In a similar vein, scientists have had to face the prospect that if and when we come across a potential bed of biomass, or even organic molecules that might become life forms one day, it is logical to reason that there is no way we could go and scoop a spoonful of this stuff and analyze it without dropping a few molecules of our own germs on them, potentially creating a ghastly hybrid creation like the movie The Thing.

This issue already has the scientific community in a bind. There was a recent discovery of a pristine underground lake beneath Antarctica. It is such a pure specimen of million years old ecology that there is a conundrum with sending a probe down into it. We would presumably contaminate the lake with 2011 DNA. As a result, scientists from all countries of the world have agreed to a moratorium on exploration of the lake until a fail safe means of examining the lake without contaminating it can be found.
This has implications because a similar situation is in Saturn’s moon Titan. An icy surface is believed to have an ocean underneath it, possibly heated by the moon’s core. This is the most enticing possible home for extra terrestrial life we can reasonably reach. But how do we send a probe down there without mixing earth microbes with the life there? Or does it matter?

Either way the idea of ‘beaming down’ to a planet getting dirty and like Captain Kirk, getting it on with the alien females and then leaving the planet like nothing was done, well, that is a myth of major proportions.

So there it is, we not only are not flying into space, may never know space travel, and have major questions about what to do if an when we find even other microbes, let alone animate life forms – or Pandora-like humanoids… But some of us are dreamers, and we must dream.

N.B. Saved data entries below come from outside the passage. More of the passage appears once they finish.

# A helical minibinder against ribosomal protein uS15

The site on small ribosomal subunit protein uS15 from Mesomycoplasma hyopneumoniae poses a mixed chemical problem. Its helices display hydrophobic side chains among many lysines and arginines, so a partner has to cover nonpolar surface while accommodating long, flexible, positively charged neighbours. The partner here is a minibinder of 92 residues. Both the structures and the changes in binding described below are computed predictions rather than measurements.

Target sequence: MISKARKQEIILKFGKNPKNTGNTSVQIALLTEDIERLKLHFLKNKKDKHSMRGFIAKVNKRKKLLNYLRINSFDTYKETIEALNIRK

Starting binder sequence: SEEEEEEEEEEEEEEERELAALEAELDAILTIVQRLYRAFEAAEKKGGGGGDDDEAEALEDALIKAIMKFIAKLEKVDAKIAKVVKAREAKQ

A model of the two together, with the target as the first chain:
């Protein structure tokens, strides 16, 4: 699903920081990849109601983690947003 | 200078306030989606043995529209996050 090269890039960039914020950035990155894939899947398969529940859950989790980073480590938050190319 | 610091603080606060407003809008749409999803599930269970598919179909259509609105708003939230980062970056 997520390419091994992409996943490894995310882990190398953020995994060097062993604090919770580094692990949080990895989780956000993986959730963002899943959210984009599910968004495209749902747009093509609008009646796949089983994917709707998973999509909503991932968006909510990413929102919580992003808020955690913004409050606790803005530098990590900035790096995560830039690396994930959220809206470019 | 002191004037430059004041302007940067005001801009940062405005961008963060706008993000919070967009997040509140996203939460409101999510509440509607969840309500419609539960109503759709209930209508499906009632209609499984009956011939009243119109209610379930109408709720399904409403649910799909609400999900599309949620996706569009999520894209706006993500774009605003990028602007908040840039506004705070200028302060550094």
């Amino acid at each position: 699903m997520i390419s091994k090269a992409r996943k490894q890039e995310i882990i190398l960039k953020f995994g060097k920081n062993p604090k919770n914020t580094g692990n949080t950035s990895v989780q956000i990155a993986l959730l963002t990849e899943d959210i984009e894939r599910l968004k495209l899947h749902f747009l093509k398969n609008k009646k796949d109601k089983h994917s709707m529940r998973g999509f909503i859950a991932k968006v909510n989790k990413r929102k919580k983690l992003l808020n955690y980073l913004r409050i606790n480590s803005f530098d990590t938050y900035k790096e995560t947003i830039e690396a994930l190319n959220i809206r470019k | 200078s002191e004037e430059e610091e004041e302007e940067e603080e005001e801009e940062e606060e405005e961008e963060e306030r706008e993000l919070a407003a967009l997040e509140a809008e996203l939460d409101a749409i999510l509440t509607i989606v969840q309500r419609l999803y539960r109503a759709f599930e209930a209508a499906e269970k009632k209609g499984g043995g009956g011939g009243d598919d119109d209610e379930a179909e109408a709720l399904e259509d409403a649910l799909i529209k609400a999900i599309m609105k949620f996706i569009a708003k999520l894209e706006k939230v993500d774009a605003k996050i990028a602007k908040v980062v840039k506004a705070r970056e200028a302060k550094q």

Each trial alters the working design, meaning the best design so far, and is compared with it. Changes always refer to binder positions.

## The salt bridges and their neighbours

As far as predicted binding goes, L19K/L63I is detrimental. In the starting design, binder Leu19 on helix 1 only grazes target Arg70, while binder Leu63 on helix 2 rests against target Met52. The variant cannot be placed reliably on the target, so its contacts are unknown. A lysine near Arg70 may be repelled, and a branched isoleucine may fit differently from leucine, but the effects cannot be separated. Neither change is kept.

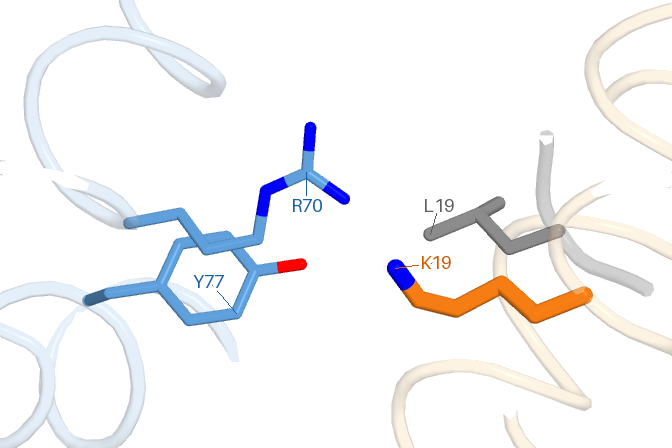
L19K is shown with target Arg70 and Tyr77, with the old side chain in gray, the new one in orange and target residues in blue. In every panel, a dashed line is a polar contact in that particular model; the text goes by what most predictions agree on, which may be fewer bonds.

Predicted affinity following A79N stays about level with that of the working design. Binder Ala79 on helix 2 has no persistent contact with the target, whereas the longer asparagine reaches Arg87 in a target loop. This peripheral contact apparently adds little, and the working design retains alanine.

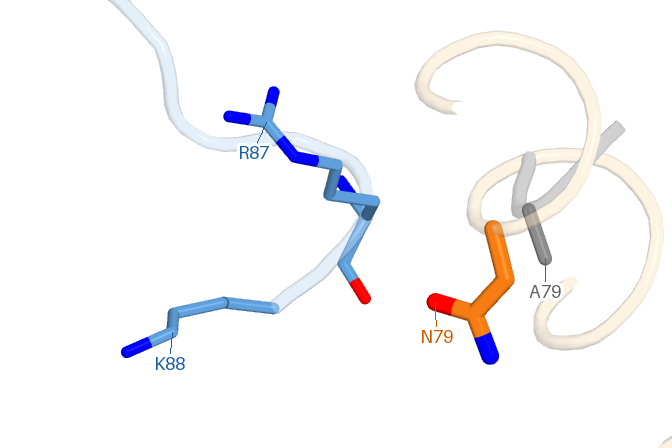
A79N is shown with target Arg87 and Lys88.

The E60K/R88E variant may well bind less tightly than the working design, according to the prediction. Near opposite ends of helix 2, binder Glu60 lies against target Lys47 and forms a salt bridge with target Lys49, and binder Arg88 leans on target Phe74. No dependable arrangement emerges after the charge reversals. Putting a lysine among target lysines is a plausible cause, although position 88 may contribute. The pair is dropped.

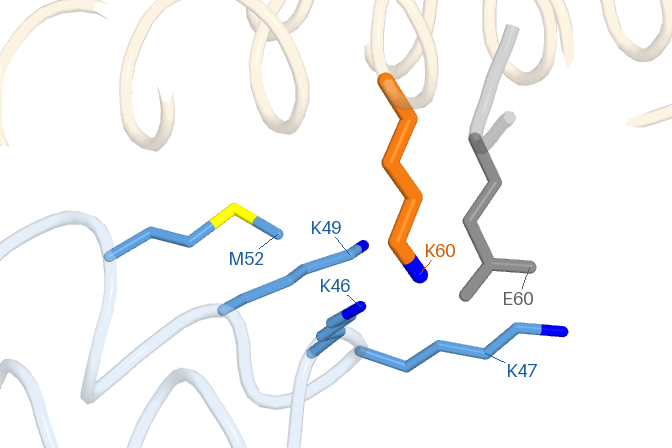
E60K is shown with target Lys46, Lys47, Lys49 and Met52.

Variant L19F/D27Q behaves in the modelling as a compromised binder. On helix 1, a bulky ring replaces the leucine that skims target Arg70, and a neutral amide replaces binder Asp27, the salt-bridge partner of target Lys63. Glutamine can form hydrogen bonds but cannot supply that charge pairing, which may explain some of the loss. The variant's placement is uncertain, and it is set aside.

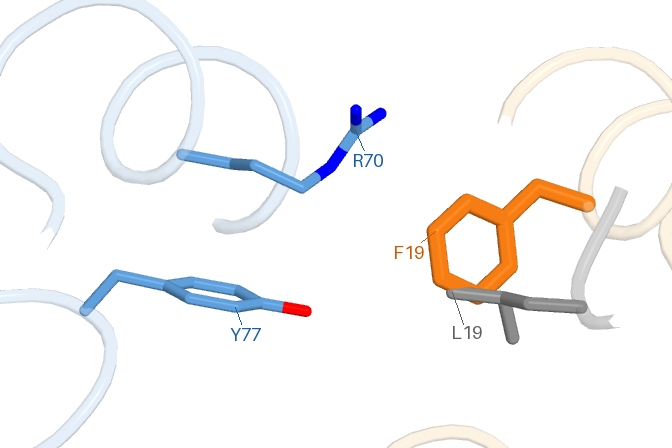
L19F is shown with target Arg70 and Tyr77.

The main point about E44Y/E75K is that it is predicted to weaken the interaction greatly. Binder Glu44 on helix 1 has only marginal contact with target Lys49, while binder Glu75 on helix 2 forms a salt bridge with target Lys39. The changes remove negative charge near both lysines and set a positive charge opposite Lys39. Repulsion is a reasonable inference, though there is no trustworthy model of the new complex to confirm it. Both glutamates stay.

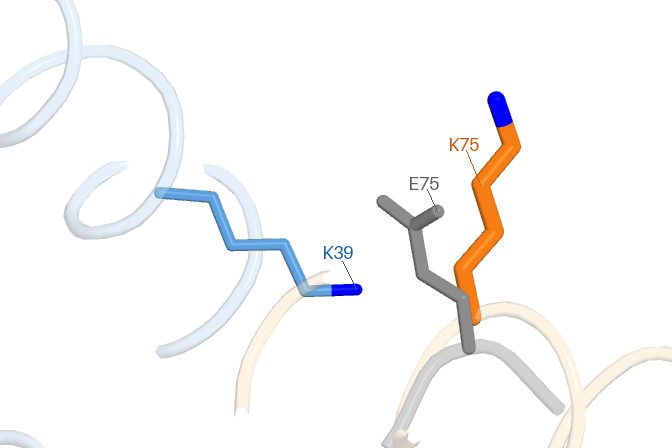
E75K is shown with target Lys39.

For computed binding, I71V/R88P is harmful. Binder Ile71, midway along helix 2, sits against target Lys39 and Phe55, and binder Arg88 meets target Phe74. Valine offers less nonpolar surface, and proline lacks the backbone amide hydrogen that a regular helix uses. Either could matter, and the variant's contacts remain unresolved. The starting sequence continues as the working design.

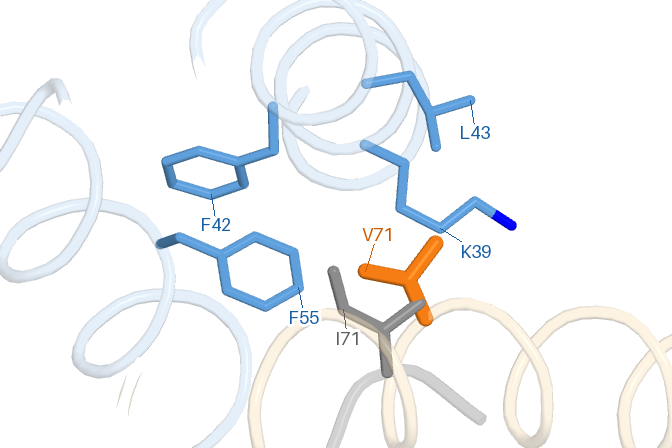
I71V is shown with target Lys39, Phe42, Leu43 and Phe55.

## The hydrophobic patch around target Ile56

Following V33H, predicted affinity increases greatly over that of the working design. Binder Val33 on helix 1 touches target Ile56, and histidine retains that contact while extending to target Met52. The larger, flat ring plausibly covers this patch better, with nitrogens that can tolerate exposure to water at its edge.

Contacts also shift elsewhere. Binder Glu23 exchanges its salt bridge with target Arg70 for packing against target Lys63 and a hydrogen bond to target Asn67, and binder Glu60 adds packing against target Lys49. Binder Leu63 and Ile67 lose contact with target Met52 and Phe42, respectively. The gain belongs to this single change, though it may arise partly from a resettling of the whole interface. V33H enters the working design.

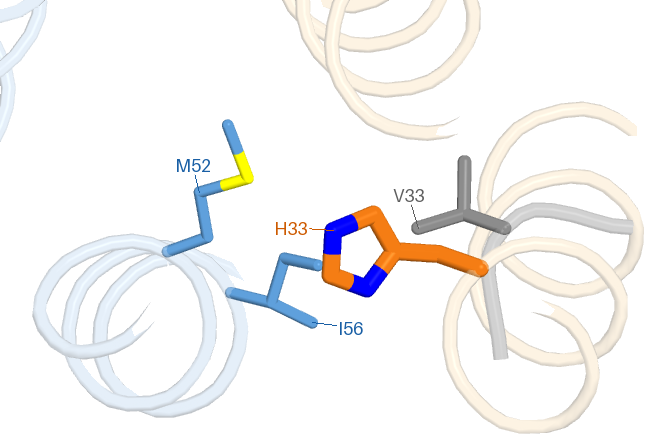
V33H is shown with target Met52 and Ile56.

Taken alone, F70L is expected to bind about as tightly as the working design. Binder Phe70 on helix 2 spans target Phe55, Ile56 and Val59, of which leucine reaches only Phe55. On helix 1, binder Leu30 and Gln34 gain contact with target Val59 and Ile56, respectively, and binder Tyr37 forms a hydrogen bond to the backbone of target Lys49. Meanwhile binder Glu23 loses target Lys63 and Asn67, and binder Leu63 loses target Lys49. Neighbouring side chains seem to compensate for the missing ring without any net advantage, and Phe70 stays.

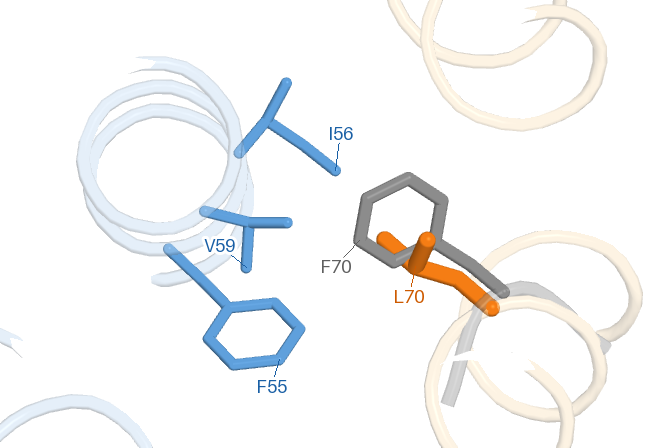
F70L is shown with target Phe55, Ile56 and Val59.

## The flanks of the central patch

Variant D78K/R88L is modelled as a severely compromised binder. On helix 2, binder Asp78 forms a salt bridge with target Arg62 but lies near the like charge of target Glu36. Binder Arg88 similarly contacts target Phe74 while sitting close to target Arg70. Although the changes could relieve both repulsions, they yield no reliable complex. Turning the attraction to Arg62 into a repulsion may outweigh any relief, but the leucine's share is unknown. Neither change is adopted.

So what about all of the visitors we seem to keep getting? All of the alien abduction stories, the many many unexplainable lights in the sky all around the world, maybe we are being visited. All I can say to that is, we must surely look like a population unworthy of membership in the galactic community, And if we don’t qualify for membership, I hope we’re not roadkill on some galactic superhighway, As I’ve said before, I hope they like The Funk.